The city and Kimberly-Clark promised Everett residents the site would be fully cleaned up to allow any type of use, she said.
Kimberly-Clark alerted Ecology in April after the company sampled the debris piles, Kallus said.
Kimberly-Clark’s demolition team found higher-than-expected levels of metals, arsenic and cadmium in the debris, he said. The company told Ecology it would ship the heavily contaminated debris to an acceptable waste disposal site, Kallus said.
Ecology will sample the debris soon. Kimberly-Clark risks having to dig up the contaminated debris it spread on the site if Ecology determines it has to go, Kallus said. A cleanup work plan is being created, he said.
The debris pile is more than 200 cubic yards of crushed brick and concrete.
“We want to know what (debris is) there (that is) exceeding unrestricted land use and industrial uses” for soil contamination, Kallus said.

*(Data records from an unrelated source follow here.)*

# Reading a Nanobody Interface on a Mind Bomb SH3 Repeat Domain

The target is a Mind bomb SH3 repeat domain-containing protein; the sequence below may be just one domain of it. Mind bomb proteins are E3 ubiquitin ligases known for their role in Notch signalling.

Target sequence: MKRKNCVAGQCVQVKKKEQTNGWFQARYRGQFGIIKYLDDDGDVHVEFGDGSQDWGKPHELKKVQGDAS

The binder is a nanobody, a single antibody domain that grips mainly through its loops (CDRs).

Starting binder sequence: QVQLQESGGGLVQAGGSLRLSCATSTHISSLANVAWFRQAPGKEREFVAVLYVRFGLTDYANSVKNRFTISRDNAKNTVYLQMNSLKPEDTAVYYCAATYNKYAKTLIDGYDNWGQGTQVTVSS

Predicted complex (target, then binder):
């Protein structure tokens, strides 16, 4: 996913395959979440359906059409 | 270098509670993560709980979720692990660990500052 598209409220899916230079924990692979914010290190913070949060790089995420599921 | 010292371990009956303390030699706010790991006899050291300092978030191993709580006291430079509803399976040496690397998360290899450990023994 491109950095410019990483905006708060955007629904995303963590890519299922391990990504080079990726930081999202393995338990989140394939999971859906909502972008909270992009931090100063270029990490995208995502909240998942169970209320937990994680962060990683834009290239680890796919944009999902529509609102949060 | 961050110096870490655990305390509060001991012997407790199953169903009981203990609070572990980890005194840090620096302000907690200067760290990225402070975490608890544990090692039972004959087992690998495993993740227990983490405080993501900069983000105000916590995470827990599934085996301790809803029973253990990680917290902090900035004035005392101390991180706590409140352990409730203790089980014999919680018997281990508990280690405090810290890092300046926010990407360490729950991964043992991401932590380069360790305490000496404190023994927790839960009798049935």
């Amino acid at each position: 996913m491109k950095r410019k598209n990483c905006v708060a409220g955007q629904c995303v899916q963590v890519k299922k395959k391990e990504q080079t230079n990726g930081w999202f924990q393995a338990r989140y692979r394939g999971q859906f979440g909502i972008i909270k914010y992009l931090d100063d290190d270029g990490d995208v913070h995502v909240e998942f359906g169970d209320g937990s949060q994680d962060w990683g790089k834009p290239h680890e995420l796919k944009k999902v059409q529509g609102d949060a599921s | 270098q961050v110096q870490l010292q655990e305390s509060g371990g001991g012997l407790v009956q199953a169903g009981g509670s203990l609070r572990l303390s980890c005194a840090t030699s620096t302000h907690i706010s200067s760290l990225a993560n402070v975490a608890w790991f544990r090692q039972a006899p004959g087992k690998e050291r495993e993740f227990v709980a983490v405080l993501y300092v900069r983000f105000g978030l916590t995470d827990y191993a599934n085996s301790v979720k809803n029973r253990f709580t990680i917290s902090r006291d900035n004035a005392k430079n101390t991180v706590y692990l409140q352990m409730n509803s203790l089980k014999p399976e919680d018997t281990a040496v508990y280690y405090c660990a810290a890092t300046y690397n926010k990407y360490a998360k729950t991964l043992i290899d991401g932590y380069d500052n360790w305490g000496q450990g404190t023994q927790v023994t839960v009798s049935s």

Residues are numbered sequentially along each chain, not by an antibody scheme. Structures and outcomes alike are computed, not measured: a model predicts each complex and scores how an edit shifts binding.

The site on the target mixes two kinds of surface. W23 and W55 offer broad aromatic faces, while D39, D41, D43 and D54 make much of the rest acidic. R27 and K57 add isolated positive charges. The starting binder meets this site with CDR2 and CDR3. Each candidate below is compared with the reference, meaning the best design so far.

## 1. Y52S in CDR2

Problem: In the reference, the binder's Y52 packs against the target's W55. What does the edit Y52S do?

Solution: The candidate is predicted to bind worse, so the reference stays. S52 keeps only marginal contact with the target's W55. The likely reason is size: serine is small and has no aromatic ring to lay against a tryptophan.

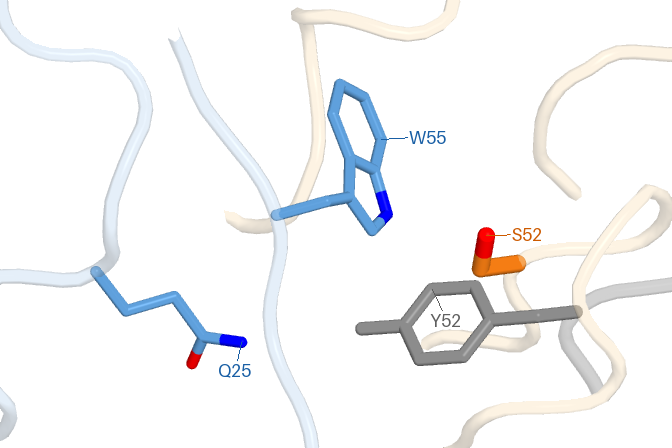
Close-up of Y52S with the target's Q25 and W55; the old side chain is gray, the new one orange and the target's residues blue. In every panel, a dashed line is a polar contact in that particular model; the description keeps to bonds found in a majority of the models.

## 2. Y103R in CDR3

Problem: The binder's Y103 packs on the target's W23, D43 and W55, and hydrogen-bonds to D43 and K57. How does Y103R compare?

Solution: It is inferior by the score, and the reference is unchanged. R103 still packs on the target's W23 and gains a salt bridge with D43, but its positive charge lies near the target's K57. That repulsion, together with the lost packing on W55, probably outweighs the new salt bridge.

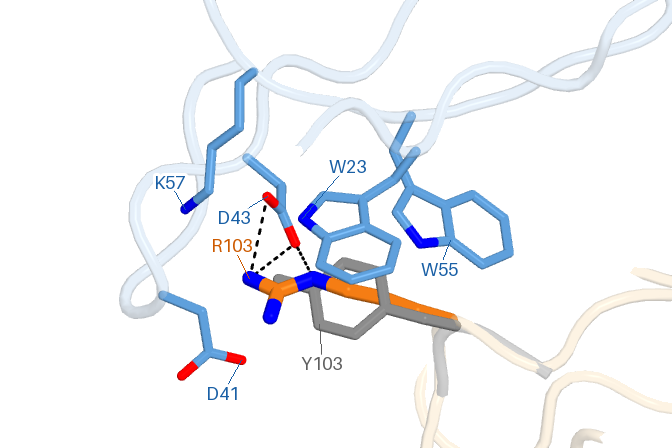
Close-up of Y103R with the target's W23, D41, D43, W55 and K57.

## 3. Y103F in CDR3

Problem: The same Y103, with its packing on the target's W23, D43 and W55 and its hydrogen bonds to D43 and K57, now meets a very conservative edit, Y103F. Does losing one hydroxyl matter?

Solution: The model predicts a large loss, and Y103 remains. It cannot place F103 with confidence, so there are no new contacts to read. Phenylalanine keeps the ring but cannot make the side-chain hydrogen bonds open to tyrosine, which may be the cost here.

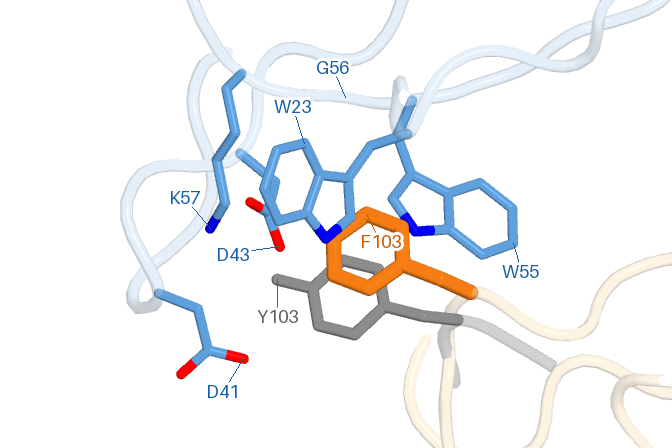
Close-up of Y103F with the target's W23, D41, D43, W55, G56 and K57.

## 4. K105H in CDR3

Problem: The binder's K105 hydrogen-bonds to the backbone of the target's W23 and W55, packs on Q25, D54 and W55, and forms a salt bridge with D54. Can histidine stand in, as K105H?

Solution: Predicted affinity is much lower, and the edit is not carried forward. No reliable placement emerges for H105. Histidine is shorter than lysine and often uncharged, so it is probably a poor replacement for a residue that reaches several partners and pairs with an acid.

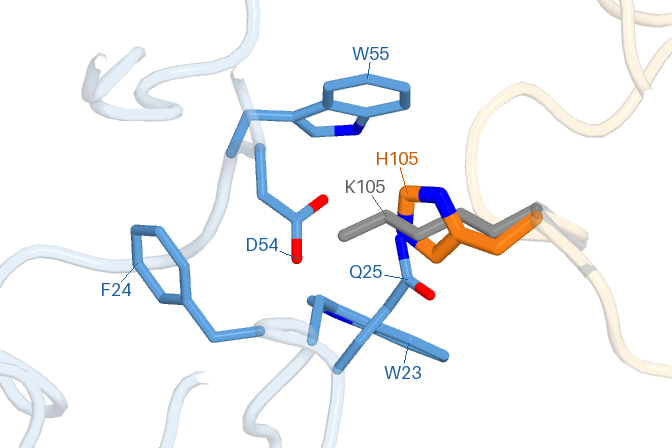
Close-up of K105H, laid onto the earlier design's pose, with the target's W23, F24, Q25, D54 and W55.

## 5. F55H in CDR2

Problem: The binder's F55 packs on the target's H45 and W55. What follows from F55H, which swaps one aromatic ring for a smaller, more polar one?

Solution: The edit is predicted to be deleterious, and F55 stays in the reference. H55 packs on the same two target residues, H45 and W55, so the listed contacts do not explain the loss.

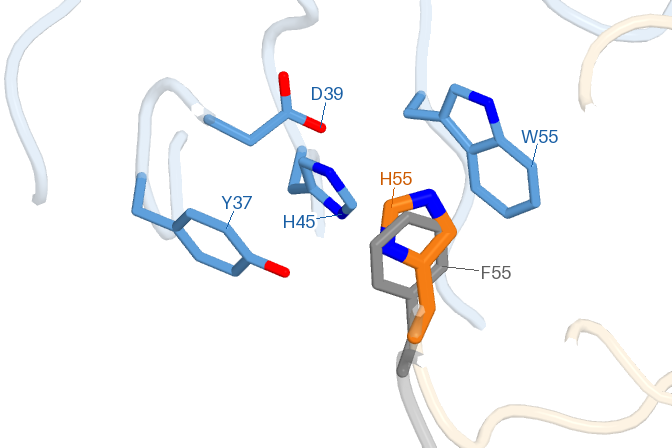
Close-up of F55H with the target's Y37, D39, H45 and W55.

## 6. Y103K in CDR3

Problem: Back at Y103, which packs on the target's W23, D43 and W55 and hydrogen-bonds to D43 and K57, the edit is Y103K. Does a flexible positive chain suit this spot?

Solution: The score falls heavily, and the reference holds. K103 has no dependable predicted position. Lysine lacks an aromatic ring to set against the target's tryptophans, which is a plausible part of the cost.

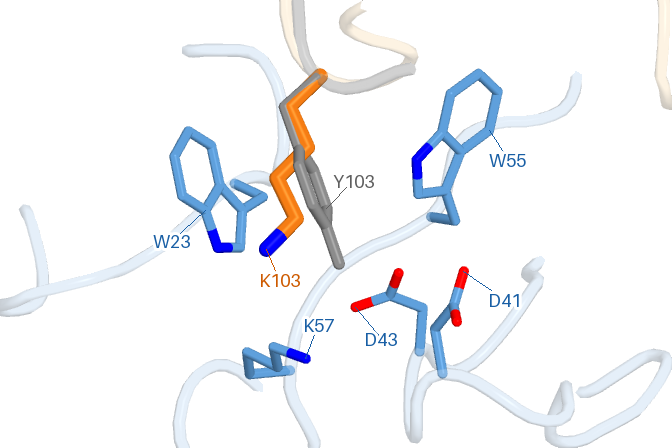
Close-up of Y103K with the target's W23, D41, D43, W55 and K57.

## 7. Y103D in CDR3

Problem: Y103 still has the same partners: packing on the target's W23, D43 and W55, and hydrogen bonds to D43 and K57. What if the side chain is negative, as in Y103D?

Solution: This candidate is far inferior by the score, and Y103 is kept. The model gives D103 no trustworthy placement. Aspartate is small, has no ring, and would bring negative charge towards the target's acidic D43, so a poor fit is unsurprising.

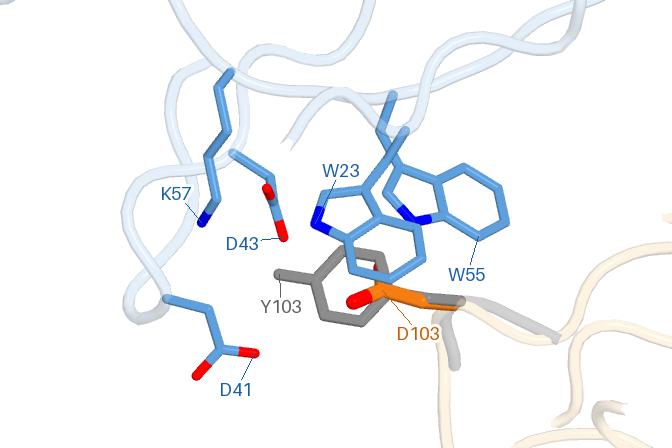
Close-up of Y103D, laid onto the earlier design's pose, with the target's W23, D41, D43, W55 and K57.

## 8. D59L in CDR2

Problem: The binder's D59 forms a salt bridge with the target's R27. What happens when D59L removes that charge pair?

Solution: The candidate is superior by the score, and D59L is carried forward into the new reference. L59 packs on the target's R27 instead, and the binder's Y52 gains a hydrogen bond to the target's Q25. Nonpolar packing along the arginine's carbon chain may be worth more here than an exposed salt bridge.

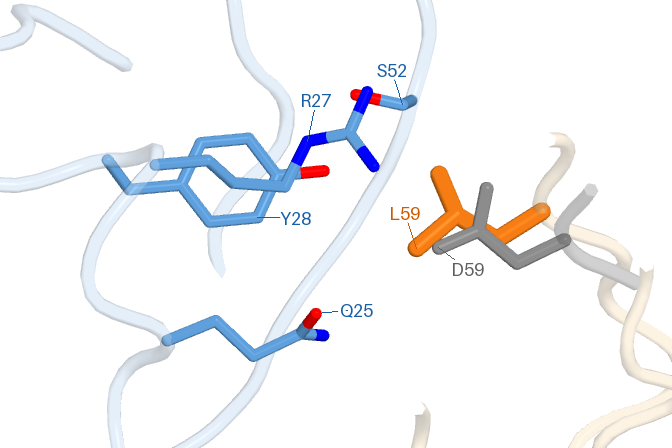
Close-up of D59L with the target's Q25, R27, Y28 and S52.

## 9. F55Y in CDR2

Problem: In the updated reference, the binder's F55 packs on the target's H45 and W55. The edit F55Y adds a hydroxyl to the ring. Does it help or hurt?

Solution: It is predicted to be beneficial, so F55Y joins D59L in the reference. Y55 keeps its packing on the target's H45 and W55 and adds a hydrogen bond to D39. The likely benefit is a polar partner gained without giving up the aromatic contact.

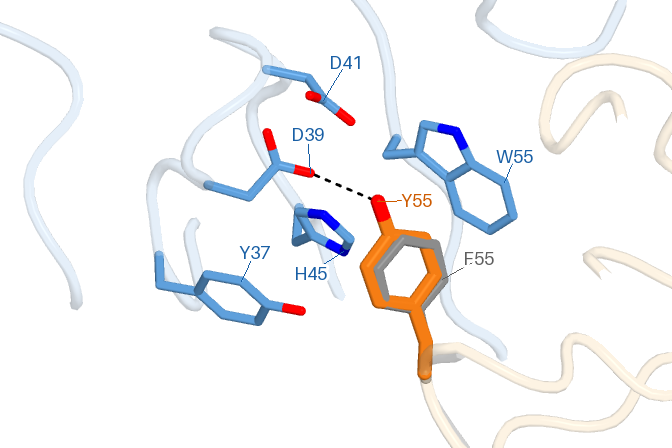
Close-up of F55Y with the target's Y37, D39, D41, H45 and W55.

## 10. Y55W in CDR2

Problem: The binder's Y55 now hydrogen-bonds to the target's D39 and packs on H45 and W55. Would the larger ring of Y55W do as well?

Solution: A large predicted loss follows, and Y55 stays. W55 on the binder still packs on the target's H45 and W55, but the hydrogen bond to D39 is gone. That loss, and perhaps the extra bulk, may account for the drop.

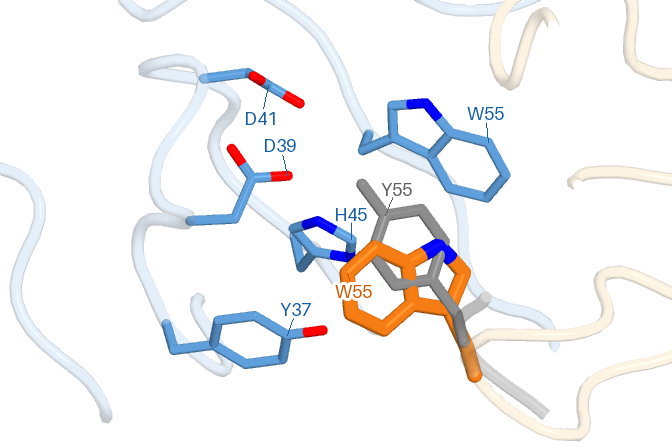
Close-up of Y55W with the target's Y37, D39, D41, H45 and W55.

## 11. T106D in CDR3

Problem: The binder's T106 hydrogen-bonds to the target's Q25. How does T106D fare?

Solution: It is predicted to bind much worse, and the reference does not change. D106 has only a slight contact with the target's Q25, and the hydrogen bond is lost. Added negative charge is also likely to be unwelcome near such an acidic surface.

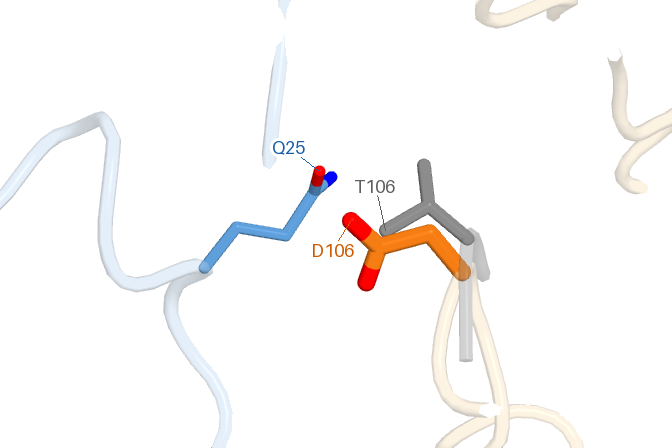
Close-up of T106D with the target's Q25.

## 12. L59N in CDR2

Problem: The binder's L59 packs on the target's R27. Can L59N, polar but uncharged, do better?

In January, the City Council voted to keep the area zoned for heavy industrial use after discussing the property for almost a year. Stonecipher was the lone vote against the zoning ordinance. She wanted to see the site zoned for commercial and light industrial uses.
The site is 65 acres along Everett’s waterfront.
The city wants some control over the site to avoid unwanted companies such as oil refineries and water bottling companies to show interest in building there.
Stonecipher said she called Ecology after residents called her about dust spreading from the mill site into their neighborhood.
The Tribune reported last month that residents were seeing a build up of dust from the demolition site in their neighborhood and reporting it to Ecology and the Puget Sound Clean Air Agency.
Kallus said he recently saw water trucks spraying the site to keep down the dust when he visited late last month.